Grayscale’s Craig Salm: Spot Ethereum ETF Still Confident Will Be Approved By SEC In May
Key Points:
- Grayscale’s Craig Salm is confident in May’s approval for spot Ethereum ETFs, despite SEC engagement concerns.
- Bloomberg analysts cut approval odds to 25%, citing SEC disengagement.
- The SEC previously approved Ether futures ETFs, with various firms, including BlackRock and VanEck, awaiting spot Ether ETF decisions.
Despite recent concerns over the U.S. Securities and Exchange Commission’s (SEC) engagement with applicants, the Chief Legal Officer of Grayscale remains confident in the approval of spot Ethereum ETFs in May.
May Approval Expected for Spot Ethereum ETFs
Craig Salm expressed optimism, noting that many issues common to spot Ethereum ETFs had already been resolved before spot Bitcoin ETFs were approved. Salm emphasized the SEC’s prior engagement, stating that issuers have less to discuss this time around.

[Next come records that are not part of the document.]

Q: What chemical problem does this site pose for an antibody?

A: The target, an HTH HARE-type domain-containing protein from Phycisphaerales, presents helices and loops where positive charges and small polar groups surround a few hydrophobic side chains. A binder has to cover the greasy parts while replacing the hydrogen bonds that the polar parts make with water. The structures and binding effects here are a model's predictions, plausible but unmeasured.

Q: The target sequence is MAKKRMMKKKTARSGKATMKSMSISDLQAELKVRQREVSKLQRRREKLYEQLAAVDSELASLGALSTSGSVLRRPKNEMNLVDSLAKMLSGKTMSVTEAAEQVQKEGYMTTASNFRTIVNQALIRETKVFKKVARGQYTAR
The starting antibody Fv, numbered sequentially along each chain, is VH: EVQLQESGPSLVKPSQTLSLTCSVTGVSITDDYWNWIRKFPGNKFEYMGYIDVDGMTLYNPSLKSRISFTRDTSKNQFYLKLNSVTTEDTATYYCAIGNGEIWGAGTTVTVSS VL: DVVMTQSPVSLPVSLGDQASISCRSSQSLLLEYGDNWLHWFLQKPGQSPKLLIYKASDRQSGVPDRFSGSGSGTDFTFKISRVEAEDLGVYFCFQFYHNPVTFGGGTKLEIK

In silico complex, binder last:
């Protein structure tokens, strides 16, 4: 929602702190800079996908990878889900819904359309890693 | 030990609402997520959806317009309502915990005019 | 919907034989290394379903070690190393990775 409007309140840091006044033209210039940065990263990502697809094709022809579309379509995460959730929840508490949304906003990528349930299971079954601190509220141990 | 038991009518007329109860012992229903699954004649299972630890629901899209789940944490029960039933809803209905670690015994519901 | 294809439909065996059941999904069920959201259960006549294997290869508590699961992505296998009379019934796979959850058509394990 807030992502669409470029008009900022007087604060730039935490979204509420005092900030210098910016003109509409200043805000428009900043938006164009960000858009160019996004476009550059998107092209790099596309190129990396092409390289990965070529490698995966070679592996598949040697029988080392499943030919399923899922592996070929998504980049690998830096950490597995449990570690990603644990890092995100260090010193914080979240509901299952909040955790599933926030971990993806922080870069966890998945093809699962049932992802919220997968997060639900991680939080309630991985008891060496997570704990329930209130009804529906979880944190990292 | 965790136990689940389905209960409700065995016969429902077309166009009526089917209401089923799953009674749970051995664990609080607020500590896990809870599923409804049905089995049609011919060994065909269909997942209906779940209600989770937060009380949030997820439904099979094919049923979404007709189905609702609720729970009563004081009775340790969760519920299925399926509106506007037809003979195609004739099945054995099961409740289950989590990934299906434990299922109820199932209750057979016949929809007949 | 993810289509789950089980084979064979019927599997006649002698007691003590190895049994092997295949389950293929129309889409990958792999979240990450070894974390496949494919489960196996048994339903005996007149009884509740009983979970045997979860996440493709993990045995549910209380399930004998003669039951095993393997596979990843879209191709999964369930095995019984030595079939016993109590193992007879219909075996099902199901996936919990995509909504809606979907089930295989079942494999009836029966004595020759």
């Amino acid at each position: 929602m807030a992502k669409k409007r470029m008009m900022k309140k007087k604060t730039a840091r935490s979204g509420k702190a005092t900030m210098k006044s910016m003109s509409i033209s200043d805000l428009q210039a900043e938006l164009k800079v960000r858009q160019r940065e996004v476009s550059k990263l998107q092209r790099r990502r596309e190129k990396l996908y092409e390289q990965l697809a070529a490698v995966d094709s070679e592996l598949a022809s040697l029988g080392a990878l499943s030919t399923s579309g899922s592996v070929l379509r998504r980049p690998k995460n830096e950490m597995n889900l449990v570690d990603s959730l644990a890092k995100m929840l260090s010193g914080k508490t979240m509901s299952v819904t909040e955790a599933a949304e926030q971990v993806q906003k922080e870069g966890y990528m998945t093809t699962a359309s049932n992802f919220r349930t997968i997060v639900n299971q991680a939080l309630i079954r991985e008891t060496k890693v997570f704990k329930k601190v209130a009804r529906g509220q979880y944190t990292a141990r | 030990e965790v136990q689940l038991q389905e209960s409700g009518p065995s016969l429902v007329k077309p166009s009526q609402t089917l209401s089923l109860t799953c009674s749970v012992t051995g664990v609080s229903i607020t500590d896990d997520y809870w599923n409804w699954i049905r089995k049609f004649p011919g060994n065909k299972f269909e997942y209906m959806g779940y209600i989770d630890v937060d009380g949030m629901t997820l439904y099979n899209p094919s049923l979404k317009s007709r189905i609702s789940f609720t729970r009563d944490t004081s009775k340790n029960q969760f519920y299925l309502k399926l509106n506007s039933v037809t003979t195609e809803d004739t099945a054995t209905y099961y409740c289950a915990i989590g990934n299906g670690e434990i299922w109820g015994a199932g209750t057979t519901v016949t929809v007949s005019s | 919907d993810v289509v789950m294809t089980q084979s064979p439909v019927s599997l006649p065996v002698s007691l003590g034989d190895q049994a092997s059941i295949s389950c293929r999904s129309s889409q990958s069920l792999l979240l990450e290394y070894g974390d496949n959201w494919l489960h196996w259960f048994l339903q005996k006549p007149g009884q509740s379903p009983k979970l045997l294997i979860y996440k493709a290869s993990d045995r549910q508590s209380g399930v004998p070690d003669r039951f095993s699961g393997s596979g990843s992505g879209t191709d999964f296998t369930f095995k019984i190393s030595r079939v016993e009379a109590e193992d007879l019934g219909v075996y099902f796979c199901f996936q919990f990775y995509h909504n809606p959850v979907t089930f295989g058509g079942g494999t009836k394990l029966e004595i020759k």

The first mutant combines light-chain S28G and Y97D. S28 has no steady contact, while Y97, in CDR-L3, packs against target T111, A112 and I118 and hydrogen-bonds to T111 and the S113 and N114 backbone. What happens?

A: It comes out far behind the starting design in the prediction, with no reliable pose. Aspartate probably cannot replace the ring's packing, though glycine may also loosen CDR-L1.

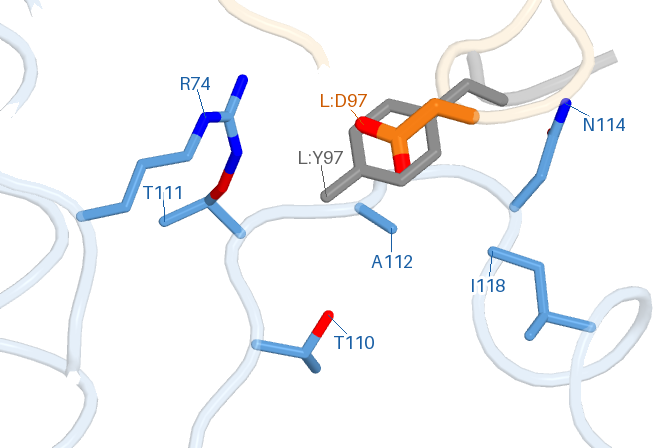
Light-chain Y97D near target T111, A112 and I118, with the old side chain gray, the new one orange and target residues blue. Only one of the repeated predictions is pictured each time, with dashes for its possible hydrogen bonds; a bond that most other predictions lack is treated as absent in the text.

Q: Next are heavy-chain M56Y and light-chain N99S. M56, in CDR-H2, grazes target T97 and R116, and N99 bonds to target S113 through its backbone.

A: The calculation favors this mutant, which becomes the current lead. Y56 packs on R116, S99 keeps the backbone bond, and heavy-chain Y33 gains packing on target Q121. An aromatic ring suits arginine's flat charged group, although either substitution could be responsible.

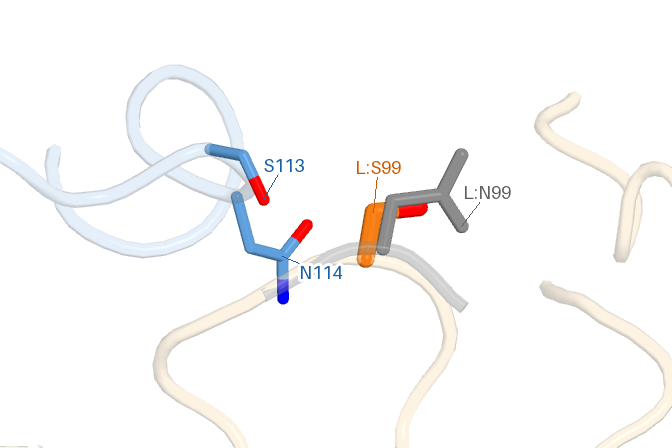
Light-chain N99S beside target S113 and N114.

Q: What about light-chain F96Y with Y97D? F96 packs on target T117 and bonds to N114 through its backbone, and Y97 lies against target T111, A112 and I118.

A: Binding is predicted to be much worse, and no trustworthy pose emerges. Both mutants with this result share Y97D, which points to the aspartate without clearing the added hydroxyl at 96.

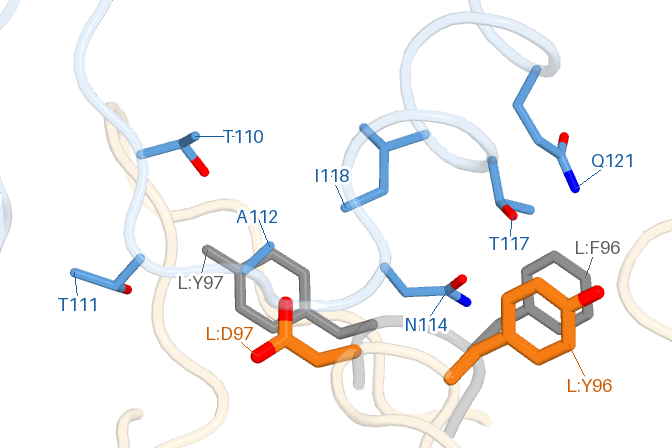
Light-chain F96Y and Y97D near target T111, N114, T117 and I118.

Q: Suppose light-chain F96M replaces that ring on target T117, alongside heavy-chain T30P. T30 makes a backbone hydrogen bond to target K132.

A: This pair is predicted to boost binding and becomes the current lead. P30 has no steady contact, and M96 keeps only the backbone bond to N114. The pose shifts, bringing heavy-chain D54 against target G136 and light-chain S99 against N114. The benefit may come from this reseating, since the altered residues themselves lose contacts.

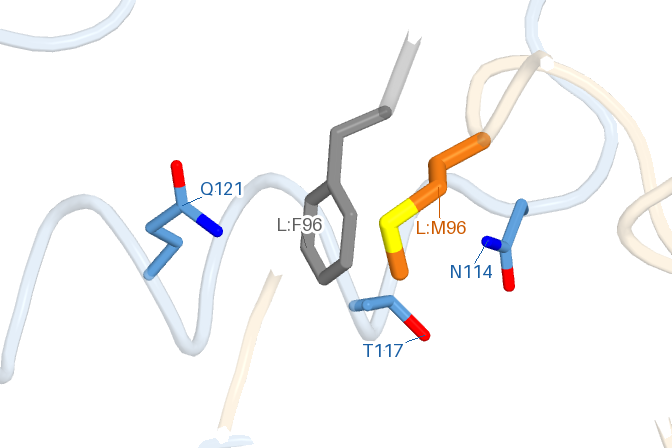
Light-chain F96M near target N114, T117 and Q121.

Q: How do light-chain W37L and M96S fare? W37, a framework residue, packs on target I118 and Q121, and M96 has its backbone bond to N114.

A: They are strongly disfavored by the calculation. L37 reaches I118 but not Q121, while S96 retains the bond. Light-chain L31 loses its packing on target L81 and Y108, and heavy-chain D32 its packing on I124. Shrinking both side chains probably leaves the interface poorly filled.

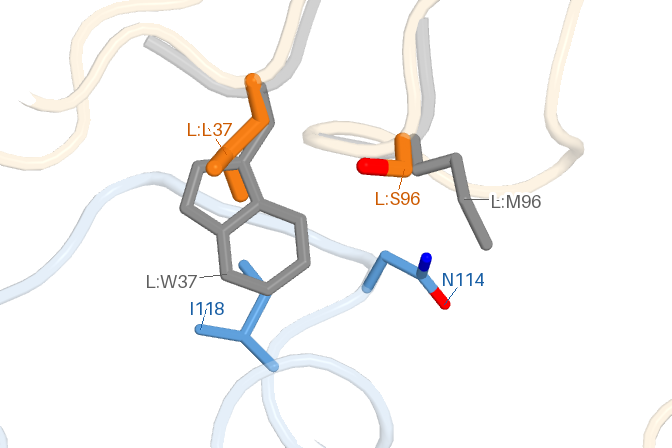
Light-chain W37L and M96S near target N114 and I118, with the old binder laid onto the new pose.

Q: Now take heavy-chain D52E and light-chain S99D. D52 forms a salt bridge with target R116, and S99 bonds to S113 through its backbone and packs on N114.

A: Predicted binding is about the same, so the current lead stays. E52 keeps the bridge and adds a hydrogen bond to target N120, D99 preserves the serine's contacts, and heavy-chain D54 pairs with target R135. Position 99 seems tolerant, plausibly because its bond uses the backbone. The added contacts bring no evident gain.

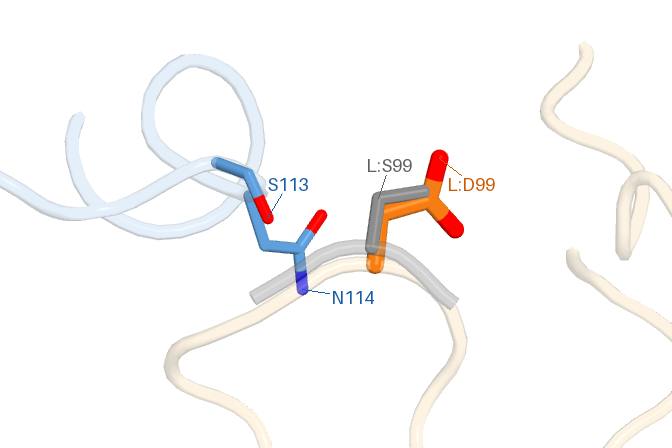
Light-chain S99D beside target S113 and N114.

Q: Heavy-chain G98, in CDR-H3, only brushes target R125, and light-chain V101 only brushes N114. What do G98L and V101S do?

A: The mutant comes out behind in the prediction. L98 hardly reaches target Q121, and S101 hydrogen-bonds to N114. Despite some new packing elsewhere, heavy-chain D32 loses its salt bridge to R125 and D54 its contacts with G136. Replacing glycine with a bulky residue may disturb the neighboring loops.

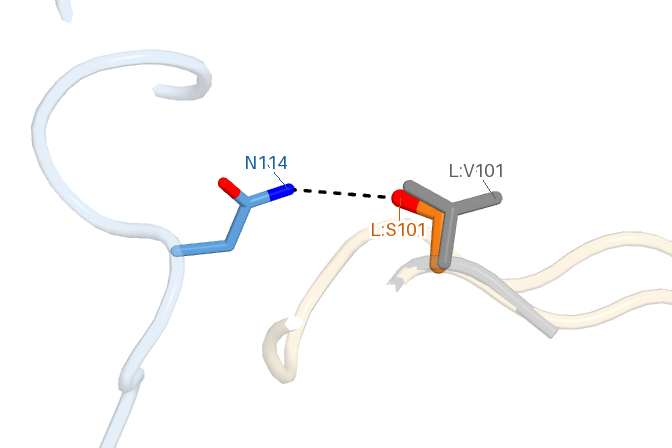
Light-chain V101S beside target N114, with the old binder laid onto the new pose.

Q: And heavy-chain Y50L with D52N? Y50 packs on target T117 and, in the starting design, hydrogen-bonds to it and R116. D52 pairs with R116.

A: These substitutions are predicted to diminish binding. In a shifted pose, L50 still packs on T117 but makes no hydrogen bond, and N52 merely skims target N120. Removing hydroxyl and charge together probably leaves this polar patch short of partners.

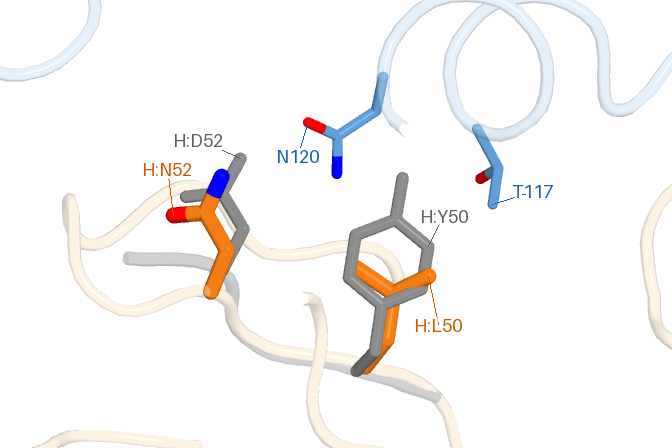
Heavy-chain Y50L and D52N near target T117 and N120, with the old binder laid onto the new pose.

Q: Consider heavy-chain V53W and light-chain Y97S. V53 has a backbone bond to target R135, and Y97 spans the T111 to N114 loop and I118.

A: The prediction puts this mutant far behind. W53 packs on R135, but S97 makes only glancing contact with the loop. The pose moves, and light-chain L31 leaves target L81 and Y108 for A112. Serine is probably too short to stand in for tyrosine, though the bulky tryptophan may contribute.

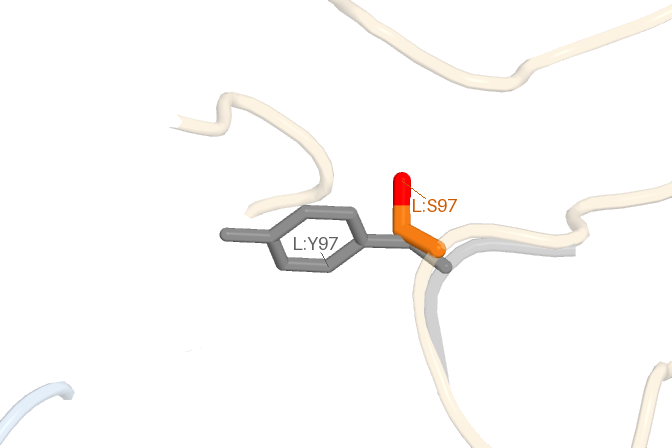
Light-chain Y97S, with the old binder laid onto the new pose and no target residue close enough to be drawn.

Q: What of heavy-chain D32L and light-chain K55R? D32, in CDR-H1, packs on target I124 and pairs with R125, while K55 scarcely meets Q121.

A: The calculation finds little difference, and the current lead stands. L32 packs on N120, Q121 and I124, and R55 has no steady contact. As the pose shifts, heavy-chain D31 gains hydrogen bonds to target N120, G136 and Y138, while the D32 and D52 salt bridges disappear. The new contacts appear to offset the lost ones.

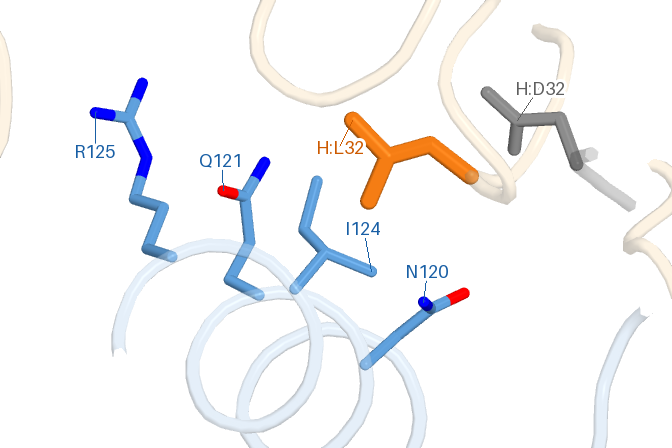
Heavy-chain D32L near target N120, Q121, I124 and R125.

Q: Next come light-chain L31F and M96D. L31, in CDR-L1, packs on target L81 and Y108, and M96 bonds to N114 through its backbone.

Bloomberg ETF analysts Eric Balchunas and James Seyffart, however, have lowered the odds of an approved spot Ethereum ETF in May to 25%, citing concerns over the SEC’s apparent lack of engagement. The SEC previously delayed its decision on the approval of Grayscale Ethereum Futures Trust’s Ethereum ETF application, with a new deadline set for May 30.
The Securities Exchange Act of 1934 mandates a timeframe of 180 days for the SEC to make a decision on proposed rule changes. Grayscale submitted its application in September, with the SEC postponing its decision in November, according to recent filings.
Firms Await Spot Ether ETF Approval by May 23
Despite these delays, it’s worth noting that the SEC had previously approved a series of Ether futures ETFs in October 2023, including offerings from ProShares, VanEck, and Bitwise.
Various firms await SEC approval for spot Ethereum ETFs, including BlackRock, VanEck, ARK 21Shares, Fidelity, Invesco Galaxy, Grayscale, Franklin Templeton, and Hashdex. VanEck’s application deadline is May 23, with analysts anticipating decisions for all applicants on that date.